鄂硕显然没有当初的这么好说话,执意加派人手进来,自己也去前方逮着几名举人审问。
宁完我此时却摇了摇头,暗道一声莽夫。
“诸位看到了,此事乃是鄂硕都统在执意行事,老夫也劝不动,敢问可惊扰了格格?”
殿中,宁完我走向了那几名还在维持秩序的包衣,开口说了起来。
不似那些女包衣那般的恃宠而骄,这几个男包衣还是认的出宁完我,不敢怠慢。
“适才题完诗后,格格已经走了。”
“哦?”宁完我忽然问道:“是谁人题了这首残诗?”
“不知,他只上来写了几句后就去拜会格格了”
“他们说什么了?”
“奴婢隔得远,只听那名举人自称是姓姜的”
“身上可穿着儒裳?”
“是”
“噢”
宁完我与这些人说了良久,转头见鄂硕已审问回来了。
他坐在长桌上,伸手看了看其上的诗题,道:“没搜到?”
鄂硕不答。
“老夫都说了,人已经走了。”
“我已下令围住了富国寺,他们怎么走?”
“声东击西,瞒天过海。”宁完我道:“从索尼谋立到多尔博的文会,处处出岔子,一个比一个阴,老夫就不该贪着陈名夏软禁,接了这差事”

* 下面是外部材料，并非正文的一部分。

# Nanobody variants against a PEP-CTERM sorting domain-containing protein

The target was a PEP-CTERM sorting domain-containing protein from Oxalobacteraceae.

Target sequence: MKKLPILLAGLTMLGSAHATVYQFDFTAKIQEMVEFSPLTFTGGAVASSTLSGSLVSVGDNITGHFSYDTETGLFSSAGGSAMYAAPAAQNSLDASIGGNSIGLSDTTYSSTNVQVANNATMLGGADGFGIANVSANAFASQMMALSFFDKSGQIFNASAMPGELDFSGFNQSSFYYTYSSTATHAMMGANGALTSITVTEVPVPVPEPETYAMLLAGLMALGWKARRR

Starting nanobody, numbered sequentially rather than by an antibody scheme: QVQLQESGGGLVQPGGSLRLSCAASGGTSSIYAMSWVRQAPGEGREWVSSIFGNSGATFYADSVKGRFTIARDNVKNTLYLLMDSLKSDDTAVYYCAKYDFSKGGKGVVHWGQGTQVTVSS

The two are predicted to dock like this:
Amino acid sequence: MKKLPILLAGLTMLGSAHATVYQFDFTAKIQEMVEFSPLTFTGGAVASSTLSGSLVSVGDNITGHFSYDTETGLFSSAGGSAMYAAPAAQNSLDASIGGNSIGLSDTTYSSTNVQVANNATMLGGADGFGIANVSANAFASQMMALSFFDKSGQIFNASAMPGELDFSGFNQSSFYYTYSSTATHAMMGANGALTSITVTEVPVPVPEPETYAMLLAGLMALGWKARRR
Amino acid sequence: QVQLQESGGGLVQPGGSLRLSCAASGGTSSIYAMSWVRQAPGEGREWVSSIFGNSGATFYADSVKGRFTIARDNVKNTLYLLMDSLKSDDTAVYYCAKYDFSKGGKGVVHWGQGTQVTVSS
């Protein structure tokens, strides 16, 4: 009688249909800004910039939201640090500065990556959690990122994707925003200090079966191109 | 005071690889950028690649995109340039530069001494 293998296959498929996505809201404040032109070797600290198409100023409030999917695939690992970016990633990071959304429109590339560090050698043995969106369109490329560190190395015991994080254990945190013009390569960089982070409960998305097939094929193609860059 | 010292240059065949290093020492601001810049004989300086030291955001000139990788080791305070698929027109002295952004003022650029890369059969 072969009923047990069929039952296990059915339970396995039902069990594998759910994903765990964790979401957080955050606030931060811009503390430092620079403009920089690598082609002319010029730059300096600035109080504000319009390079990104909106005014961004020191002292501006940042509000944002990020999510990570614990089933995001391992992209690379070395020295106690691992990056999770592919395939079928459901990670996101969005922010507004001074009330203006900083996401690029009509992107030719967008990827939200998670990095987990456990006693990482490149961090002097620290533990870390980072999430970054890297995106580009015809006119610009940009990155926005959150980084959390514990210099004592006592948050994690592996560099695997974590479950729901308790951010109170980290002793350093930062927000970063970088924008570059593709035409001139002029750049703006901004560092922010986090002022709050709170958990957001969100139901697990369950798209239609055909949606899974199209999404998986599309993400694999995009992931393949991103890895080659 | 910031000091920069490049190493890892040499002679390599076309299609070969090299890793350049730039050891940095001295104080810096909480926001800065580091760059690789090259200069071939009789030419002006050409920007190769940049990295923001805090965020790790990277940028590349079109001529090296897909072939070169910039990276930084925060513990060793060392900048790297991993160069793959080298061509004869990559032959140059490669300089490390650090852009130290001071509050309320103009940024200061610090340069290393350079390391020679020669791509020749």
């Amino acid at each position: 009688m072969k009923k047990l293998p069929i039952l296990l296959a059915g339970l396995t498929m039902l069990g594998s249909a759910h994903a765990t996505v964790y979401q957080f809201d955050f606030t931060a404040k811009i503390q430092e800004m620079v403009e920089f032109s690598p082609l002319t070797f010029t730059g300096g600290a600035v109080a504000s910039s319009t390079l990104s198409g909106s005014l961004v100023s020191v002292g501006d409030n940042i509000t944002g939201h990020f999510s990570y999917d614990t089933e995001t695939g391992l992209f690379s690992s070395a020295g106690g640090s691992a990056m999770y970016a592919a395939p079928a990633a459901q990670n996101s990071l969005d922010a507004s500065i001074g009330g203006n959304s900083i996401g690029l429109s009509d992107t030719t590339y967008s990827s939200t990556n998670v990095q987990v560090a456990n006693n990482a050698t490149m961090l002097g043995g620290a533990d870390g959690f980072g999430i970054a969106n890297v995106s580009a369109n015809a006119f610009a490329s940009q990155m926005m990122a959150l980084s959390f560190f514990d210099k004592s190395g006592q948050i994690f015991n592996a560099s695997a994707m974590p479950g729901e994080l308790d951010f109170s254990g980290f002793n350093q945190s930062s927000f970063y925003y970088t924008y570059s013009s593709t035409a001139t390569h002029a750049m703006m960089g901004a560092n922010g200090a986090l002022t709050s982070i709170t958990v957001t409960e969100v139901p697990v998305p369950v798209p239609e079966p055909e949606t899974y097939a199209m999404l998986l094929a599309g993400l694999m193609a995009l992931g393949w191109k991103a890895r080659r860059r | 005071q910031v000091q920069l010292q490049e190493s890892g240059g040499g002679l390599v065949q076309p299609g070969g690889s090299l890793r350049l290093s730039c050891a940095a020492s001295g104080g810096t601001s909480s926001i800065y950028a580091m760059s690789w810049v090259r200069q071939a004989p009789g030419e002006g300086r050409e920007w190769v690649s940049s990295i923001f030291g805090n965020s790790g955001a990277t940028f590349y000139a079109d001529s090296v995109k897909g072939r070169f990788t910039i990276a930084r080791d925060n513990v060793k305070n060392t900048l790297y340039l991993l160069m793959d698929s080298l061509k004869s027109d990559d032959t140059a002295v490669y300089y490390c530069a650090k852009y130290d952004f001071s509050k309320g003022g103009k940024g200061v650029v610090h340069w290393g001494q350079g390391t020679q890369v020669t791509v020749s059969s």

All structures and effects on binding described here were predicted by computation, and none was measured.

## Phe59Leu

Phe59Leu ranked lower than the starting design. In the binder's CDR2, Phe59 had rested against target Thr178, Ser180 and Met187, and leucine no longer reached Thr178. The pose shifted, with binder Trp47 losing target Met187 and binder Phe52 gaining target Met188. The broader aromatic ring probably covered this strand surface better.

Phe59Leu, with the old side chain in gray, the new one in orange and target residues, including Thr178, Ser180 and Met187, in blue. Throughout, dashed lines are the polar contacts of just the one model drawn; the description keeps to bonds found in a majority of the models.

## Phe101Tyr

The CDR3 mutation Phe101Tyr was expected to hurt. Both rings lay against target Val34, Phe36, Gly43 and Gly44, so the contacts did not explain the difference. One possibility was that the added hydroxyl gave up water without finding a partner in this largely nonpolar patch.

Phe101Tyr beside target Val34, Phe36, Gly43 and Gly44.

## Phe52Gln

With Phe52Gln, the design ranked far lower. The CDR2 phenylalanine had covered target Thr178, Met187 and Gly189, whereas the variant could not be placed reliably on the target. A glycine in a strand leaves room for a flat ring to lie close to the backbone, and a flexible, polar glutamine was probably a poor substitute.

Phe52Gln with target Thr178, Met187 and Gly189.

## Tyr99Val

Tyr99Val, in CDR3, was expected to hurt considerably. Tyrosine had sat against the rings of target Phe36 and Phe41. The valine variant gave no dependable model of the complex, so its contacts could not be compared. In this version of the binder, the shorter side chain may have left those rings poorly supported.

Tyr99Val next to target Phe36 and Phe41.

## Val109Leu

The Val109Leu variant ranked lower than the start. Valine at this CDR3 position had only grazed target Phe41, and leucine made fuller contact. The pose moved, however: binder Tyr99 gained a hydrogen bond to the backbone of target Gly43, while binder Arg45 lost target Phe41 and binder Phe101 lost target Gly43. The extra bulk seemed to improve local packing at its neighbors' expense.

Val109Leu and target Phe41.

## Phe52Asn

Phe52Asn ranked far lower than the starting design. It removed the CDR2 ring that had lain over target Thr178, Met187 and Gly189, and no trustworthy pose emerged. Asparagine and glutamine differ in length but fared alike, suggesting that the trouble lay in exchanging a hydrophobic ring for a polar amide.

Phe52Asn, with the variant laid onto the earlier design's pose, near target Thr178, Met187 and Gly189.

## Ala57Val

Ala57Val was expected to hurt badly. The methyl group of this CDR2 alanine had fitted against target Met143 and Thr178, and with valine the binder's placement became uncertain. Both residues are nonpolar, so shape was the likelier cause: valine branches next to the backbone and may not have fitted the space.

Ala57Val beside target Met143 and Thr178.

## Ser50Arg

闻言,鄂硕深感无力,似乎明白了摄政王为何一直要求从轻处置这些朝中的老狐狸,竟一个都不肯卖力。
“不管如何,此事都得继续办下去。”鄂硕道:“你已接到差事,只能站在摄政王这边。”
“老夫知道。”宁完我叹了口气,道:“此事就凭他们搅吧,不管牵扯出何事,老夫陪着一起玩命就是。”
如此感叹一句,宁完我才堪堪开口道:“老夫对细作之事是门外汉,远不比那些老手,但在赌场混了大半辈子,也知道世间之事无外乎是赌的是一个概率。”
“你想说什么?”
“他们分成了两拨,一人留在了千佛殿吸引追兵,然后换身成了儒生,你在偏巷中找到的那身官服就是凭证,陈掖臣则是有可能乔装往功德殿逃了。”
“线索断了?”
“不。”宁完我依旧摇头,道:“你已重兵围住了千佛殿,那个留在这里的人不可能溜走,但适才却没有搜到他,如此说来,还有一个概率他已跟着人出去了”
“谁?”
宁完我指着前方白壁的《浣溪沙》,忽然点评道:“单单上半段其实不算很惊艳,只在工整勾勒,其人能出去,想必还有精彩的下半截了”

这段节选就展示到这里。